A adrenalina na criação mental e a ansiedade no aguardo da resposta de uma pergunta contundente (como aquelas que meu ídolo Roberto Cabrini costuma fazer) que nos faz ter a certeza da veracidade do que está sendo falado, não tem preço.
Como bom filho de Oxóssi, sou extremamente observador. Fico atento a todos os gestos corporais de meus entrevistados, desde a primeira troca de olhares na chegada, até a hora de levantarmos para irmos embora. Coisas que por vídeo chamada ou por áudios e mensagens escritas no WhatsApp muitas vezes não é possível.
Para escrever a reportagem Samba autoral resiste em Sorocaba (https://focas.uniso.br/index.php/2020/01/14/samba-autoral-resiste-em-sorocaba/), eu viajei para várias cidades, vivi o dia a dia das minhas fontes: carreguei instrumentos, participei da vaquinha para compra de comidas, dormi no chão com elas, até mesa de bar dividimos. Foi uma experiência incrível que trouxe detalhes que enriqueceram e humanizaram ainda mais o texto.
E falando em humanização, a entrevista pessoal traz à tona emoções cruciais para o jornalista. Onde as lágrimas, os desabafos, os sorrisos, os socos na mesa de revolta por injustiça produzem uma narrativa ainda mais próxima da realidade, presenteando o leitor/ouvinte. E se tanto o profissional jornalista quanto a fonte saírem alterados em relação a como chegaram, é sinal que o tão propagado por Cremilda Medina, Diálogo Possível foi concretizado.
E eu posso dizer com toda convicção: na grande maioria das vezes, saí de uma entrevista transformado como profissional e como ser humano.

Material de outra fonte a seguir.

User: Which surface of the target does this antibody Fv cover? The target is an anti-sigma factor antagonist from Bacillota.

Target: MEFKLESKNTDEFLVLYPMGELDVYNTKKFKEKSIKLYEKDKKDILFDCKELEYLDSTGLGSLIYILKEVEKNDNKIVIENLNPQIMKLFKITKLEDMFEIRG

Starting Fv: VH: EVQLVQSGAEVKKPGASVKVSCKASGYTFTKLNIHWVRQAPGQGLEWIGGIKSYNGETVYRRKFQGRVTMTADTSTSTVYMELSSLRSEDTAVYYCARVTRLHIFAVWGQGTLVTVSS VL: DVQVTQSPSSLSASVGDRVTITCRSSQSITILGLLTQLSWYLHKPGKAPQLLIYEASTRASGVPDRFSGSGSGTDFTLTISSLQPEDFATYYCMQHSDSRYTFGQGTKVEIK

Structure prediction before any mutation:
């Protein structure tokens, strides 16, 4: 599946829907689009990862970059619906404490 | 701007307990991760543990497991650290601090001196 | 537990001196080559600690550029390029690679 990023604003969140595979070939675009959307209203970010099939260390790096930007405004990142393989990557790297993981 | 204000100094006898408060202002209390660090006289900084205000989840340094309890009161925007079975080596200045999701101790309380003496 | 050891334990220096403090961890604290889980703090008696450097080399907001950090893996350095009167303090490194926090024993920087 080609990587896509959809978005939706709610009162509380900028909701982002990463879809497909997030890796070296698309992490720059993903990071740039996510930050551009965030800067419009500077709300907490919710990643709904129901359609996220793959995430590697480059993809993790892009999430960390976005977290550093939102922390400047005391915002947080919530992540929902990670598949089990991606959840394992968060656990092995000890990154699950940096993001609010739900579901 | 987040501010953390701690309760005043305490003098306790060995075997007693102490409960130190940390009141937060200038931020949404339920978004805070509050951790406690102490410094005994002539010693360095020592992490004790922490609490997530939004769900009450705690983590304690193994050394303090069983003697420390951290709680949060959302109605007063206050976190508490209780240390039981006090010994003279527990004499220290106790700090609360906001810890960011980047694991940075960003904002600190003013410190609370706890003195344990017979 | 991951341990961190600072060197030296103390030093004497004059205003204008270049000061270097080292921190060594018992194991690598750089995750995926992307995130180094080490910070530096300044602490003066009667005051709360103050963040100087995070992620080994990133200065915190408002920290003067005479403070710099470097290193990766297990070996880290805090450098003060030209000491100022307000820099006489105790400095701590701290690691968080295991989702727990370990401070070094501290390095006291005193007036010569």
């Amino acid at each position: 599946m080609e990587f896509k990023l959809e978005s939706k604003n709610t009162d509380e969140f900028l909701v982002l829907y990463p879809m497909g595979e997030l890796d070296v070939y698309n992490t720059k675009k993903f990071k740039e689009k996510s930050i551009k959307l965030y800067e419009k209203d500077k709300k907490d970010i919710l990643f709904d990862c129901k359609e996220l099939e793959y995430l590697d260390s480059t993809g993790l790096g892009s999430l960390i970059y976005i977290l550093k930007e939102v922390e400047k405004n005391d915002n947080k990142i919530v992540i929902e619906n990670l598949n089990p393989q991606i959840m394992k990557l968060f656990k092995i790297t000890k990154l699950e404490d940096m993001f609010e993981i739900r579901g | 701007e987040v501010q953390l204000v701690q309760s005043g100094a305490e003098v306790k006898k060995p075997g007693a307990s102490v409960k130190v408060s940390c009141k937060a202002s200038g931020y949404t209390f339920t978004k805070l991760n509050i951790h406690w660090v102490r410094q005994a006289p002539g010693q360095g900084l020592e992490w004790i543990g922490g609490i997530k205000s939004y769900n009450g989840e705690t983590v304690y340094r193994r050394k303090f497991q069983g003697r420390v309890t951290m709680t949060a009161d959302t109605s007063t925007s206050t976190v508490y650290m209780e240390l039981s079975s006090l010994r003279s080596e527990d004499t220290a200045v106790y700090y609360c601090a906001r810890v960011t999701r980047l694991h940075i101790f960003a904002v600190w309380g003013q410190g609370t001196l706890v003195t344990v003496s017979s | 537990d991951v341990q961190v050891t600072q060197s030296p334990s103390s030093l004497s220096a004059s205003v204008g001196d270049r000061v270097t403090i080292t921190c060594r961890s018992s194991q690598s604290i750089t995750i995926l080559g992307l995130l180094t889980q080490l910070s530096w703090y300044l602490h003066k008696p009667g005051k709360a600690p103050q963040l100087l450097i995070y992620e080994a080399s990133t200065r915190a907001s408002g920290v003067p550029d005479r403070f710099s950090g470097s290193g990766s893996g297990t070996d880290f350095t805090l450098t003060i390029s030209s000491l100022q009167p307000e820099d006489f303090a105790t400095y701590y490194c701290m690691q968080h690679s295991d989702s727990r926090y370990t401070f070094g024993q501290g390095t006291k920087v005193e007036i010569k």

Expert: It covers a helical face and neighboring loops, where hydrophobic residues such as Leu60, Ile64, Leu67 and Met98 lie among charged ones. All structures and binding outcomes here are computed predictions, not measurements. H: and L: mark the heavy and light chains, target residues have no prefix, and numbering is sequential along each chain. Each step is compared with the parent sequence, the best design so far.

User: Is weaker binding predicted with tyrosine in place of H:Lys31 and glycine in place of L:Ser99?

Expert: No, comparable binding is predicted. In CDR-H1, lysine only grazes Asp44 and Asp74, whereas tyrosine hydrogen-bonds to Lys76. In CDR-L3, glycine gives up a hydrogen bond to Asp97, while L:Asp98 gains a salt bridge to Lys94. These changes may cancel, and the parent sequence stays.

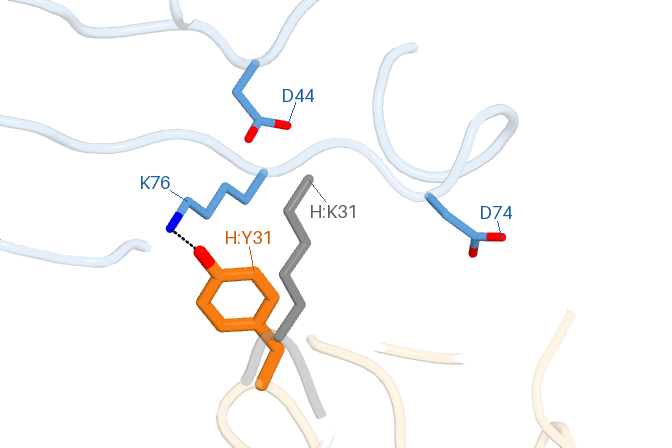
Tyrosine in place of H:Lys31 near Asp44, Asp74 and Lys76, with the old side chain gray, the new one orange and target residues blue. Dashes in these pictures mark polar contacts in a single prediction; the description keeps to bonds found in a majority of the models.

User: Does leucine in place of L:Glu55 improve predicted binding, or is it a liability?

Então deixo algumas perguntas para os meus colegas:
Como estamos tratando nossas fontes? Seja ela, Primária; Secundária; Oficial; Empresarial; Institucional; Popular; Notável; Testemunhal; Especializada ou de Referência, conforme classifica Schmtiz (2011).
Será que temos tratado da mesma forma o engenheiro agronômico pós doutorado da USP e aquele “senhorzinho” matuto e inteligentíssimo da área rural?
Será que não ouvimos e valorizamos mais, a socióloga branca, de classe alta com pós em Harvad, que nunca pisou em uma periferia, em comparação com aquela mãe solo, preta, que pega ônibus todo dia e conhece verdadeiramente as agruras da quebrada?
E, para meus colegas calouros, parodio uma música da Alcione para fazer um pedido:
“Antes de me despedir, deixo ao jornalista mais novo, o meu pedido final: não deixe o valor da fonte morrer, não deixe sua importância acabar, o jor é feito de fontes, de histórias pra gente contar”
Referências
SCHMITZ, Aldo Antonio. Fontes de notícias: ações e estratégicas das fontes no jornalismo. Florianópolis: Combook, 2011.
MEDINA, Cremilda. Entrevista – diálogo possível. São Paulo: Ática, 2008.
MEDINA, Cremilda. Ato presencial – mistério e transformação. São Paulo: Casa da Serra, 2016.